那边传来何超凡失笑的声音:“这又不是什么大不了的病,各个地方哪儿没有大药房?”
“需要的量比较大,去大药房的话一时凑不齐那么多东西。”许平如实道。
的确,这要是去大药房找,那得跑多少地方?根本来不及。
“那要多少?”那边何超凡又问。
许平想了想,因为不知道西军患病的具体数额,但据张如晦和金万福所说,最少不下十万人。
为了以防万一,便道:“十五万份!”
“啥!”
何超凡显然被惊到了:“十,十五万份?你确定?”
“恩。”
“我的天!国内没听到有这么大规模的感染啊!这可是重大事件,我怎么没听说?在哪里?”何超凡的声音里满是震惊。
连发几问。
“这你就不要管了。”许平道:“只能告诉你,对咱国内造不成威胁。

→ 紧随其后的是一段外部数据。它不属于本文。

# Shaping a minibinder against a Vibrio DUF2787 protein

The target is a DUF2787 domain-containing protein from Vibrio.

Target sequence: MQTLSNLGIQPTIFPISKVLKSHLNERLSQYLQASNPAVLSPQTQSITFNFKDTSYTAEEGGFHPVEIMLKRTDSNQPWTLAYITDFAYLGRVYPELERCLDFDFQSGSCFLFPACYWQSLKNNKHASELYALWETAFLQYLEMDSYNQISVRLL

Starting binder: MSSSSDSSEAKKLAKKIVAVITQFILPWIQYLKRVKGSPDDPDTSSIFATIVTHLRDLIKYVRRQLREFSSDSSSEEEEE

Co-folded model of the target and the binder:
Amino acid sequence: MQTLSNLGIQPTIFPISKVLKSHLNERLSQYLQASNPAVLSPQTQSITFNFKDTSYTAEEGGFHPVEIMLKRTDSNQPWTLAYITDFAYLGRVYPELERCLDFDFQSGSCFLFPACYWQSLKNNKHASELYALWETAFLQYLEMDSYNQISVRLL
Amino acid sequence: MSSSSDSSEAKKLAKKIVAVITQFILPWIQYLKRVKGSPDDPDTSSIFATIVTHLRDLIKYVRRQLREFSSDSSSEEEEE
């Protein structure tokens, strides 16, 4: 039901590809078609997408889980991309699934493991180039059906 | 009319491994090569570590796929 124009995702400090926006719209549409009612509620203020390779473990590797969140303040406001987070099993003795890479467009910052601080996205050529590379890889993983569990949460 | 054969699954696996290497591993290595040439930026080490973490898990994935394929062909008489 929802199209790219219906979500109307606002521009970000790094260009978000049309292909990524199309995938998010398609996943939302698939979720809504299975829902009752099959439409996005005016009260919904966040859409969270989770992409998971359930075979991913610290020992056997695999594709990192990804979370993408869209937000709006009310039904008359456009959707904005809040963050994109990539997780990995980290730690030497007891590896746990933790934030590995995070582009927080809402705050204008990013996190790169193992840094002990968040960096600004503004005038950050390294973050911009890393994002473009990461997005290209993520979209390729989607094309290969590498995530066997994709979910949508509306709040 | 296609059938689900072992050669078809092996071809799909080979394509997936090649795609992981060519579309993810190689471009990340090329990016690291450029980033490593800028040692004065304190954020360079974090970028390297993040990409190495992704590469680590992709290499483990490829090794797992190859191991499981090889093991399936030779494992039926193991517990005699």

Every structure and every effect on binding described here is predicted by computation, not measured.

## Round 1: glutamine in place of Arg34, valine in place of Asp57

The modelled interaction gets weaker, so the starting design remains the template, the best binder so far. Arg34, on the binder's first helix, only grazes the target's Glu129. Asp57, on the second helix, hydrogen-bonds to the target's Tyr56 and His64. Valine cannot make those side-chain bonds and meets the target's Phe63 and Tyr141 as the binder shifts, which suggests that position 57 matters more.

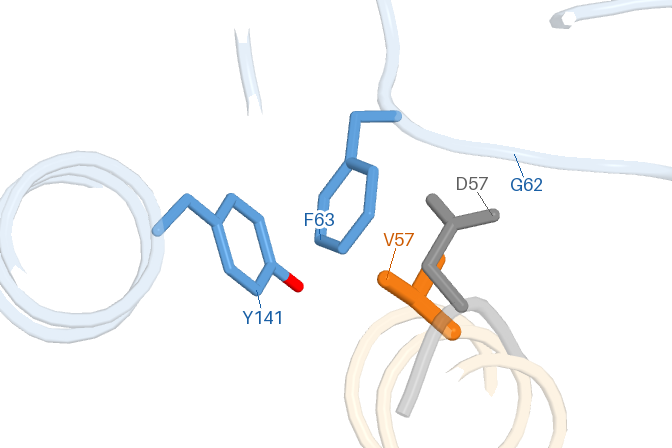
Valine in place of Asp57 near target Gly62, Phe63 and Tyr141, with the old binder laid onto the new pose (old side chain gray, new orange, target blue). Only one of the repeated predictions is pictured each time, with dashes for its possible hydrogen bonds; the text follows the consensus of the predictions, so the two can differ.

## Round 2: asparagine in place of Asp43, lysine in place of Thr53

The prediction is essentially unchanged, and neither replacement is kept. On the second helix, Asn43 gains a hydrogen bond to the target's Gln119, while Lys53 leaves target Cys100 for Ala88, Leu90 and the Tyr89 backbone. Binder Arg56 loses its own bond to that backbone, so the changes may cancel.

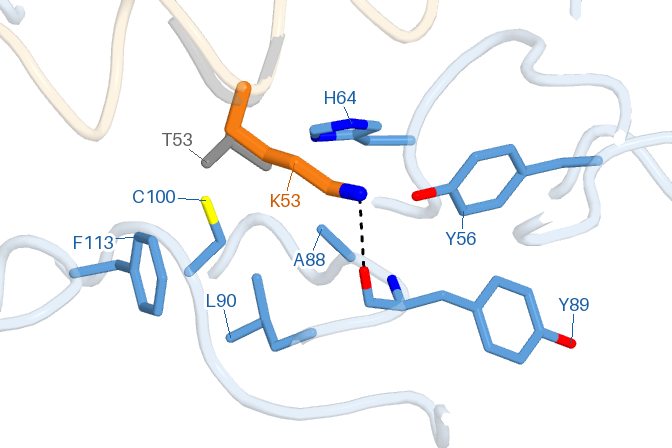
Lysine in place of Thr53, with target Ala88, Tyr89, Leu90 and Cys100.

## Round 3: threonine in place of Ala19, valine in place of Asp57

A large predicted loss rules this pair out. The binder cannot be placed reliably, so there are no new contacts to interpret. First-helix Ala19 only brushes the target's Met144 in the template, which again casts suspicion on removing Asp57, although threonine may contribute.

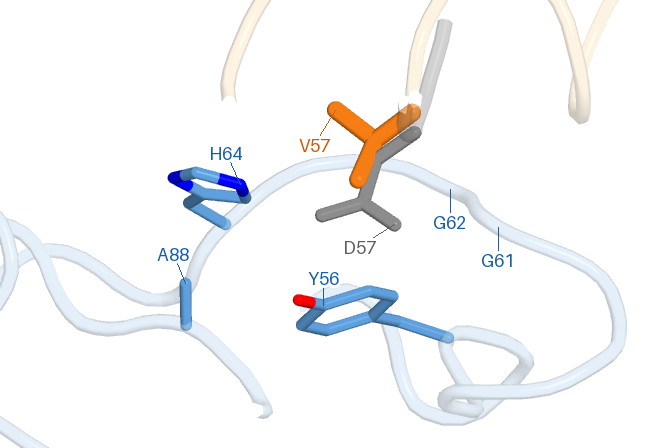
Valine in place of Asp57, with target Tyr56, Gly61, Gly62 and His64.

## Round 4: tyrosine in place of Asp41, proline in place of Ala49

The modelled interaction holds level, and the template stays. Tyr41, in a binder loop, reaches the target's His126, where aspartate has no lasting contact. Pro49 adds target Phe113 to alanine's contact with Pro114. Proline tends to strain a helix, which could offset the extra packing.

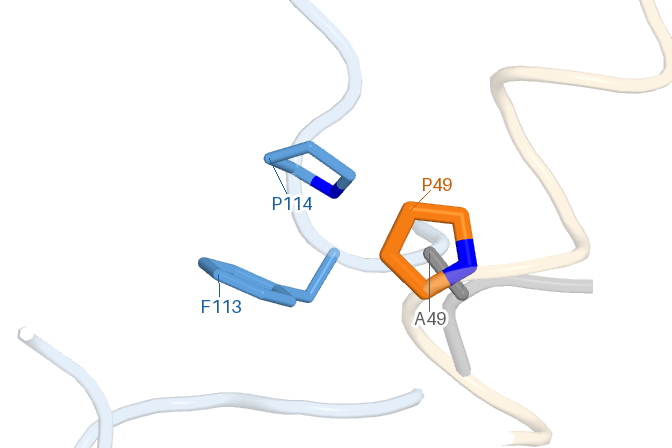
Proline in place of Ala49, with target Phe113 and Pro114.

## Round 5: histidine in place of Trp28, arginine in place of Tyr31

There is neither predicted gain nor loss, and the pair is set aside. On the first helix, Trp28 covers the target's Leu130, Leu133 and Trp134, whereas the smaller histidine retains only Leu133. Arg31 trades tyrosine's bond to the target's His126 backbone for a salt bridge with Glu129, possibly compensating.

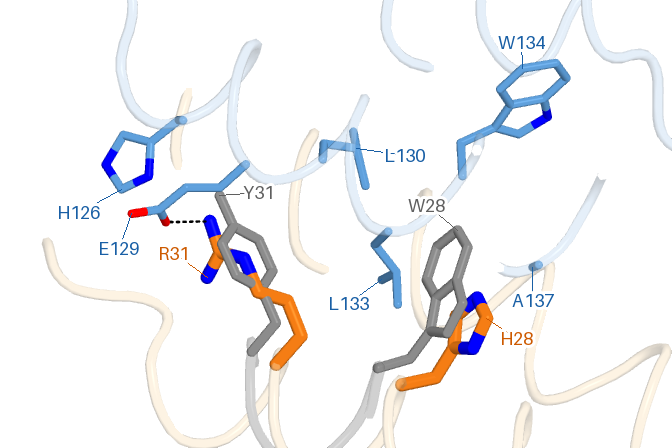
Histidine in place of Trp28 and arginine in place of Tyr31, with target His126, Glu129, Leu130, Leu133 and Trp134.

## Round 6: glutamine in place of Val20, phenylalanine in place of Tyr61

”
这是一千多年以前,可不是对后世时空造不成什么威胁?
“那是国外?”何超凡又满是惊讶,跟着感叹道:“这国外的日子看来还真是不太平呀!”
“好了,别扯那么多了。”许平口气转而有些严厉:
“这事儿很急,你现在就按我说的去办!
一会马上去联系能够的上的上游药厂,明天一早我估计我这边就能出来具体需要的药品种类,现在先通知他们准备,明天要他们备货和发货的时候,也一定要快,速度越快越好!”
何超凡从未听许平的口气这么严肃过,也情知肯定是出了大事,便忙连连应声道:
“好好,许哥,我知道了,你放心,交给我,我现在就去办!”
嘟!
电话挂断,何超凡自己去忙活了。
许平坐在桌案旁想了想,现在药品备货的事算是有了眉目,就算再着急,也只能等明天具体药效出来再说。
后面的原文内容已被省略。